Work to complete - What lines in the following entries hold the word "barrel"? Copy each one.

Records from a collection
== Segment start ==

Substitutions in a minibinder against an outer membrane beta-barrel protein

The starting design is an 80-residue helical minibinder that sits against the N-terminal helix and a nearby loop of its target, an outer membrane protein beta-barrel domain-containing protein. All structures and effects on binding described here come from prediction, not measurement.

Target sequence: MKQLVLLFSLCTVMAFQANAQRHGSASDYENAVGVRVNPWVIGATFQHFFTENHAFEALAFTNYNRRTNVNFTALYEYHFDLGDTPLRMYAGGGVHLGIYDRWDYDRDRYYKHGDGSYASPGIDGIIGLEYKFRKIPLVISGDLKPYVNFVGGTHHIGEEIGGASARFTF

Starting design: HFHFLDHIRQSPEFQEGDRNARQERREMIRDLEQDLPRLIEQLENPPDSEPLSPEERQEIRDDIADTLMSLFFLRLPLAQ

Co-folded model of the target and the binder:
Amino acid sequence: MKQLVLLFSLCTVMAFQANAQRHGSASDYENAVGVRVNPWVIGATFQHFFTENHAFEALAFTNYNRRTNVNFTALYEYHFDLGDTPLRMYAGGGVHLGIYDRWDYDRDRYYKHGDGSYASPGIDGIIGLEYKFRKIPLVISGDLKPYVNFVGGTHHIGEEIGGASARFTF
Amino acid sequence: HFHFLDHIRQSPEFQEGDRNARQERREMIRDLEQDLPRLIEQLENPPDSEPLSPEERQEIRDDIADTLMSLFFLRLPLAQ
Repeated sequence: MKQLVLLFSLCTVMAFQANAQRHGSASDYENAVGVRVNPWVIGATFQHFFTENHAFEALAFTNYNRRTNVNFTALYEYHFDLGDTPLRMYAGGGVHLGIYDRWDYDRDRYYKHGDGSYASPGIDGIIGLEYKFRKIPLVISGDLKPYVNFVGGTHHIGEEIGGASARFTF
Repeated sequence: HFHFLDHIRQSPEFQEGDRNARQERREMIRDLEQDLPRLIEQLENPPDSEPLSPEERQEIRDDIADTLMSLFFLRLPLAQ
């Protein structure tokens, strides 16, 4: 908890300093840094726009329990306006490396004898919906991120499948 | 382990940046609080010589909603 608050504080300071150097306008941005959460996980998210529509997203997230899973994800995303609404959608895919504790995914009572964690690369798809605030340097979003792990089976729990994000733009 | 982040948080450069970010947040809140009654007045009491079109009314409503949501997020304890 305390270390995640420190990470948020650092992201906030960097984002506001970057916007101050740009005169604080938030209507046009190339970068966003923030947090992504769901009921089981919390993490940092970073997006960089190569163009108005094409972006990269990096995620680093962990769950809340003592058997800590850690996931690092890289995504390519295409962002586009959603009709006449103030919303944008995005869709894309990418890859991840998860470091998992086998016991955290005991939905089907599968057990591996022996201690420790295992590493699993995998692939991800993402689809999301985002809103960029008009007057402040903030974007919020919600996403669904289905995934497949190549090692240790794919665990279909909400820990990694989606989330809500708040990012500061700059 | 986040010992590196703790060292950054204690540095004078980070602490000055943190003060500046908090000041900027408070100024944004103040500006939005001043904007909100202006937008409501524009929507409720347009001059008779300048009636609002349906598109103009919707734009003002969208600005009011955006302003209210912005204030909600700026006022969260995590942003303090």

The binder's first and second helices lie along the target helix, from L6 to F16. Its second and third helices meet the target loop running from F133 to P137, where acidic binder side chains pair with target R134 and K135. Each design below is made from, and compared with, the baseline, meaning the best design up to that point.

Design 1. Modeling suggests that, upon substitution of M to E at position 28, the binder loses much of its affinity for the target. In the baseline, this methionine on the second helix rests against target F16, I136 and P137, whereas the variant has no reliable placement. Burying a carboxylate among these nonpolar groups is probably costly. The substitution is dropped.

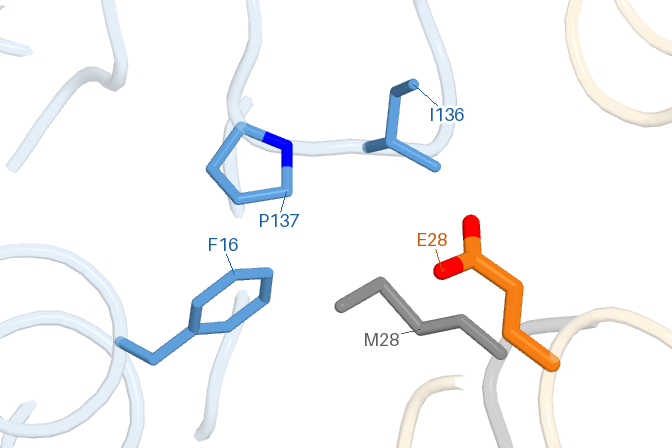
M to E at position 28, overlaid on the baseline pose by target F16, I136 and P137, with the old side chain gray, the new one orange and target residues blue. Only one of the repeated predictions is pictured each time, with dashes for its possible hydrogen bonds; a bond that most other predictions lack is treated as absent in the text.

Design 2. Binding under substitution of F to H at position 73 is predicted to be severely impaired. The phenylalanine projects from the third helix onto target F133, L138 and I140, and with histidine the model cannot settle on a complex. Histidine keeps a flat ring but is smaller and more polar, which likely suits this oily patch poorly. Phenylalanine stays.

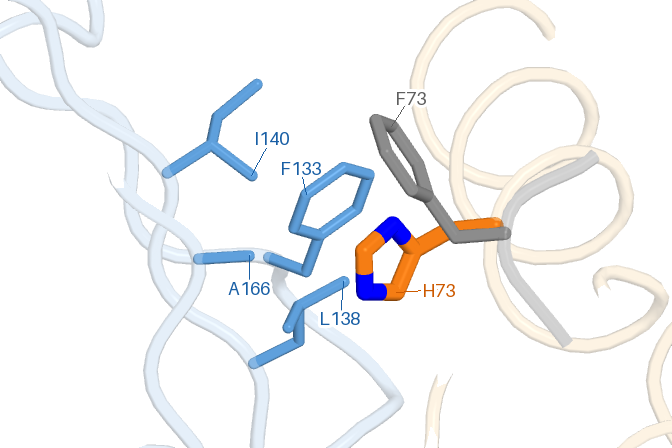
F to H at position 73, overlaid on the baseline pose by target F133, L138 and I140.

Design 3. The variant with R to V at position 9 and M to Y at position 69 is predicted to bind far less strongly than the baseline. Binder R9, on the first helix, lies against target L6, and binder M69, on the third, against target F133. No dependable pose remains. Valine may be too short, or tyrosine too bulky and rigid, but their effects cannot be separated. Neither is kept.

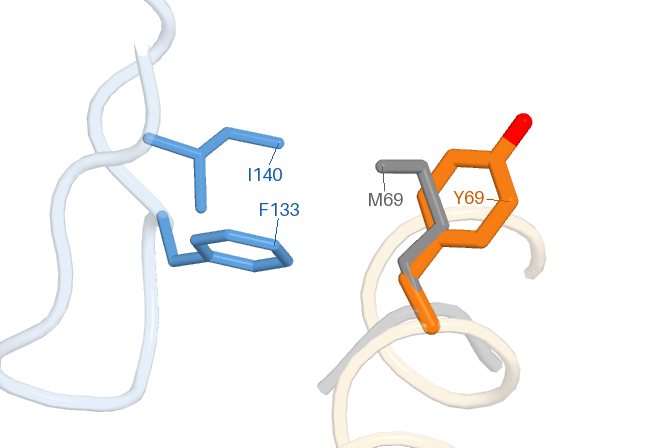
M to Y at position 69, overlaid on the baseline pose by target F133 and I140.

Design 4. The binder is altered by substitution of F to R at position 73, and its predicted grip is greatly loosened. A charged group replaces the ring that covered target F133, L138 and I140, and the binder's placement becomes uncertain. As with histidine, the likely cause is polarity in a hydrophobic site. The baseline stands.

== Segment end ==

Task response -
Substitutions in a minibinder against an outer membrane beta-barrel protein
The starting design is an 80-residue helical minibinder that sits against the N-terminal helix and a nearby loop of its target, an outer membrane protein beta-barrel domain-containing protein. All structures and effects on binding described here come from prediction, not measurement.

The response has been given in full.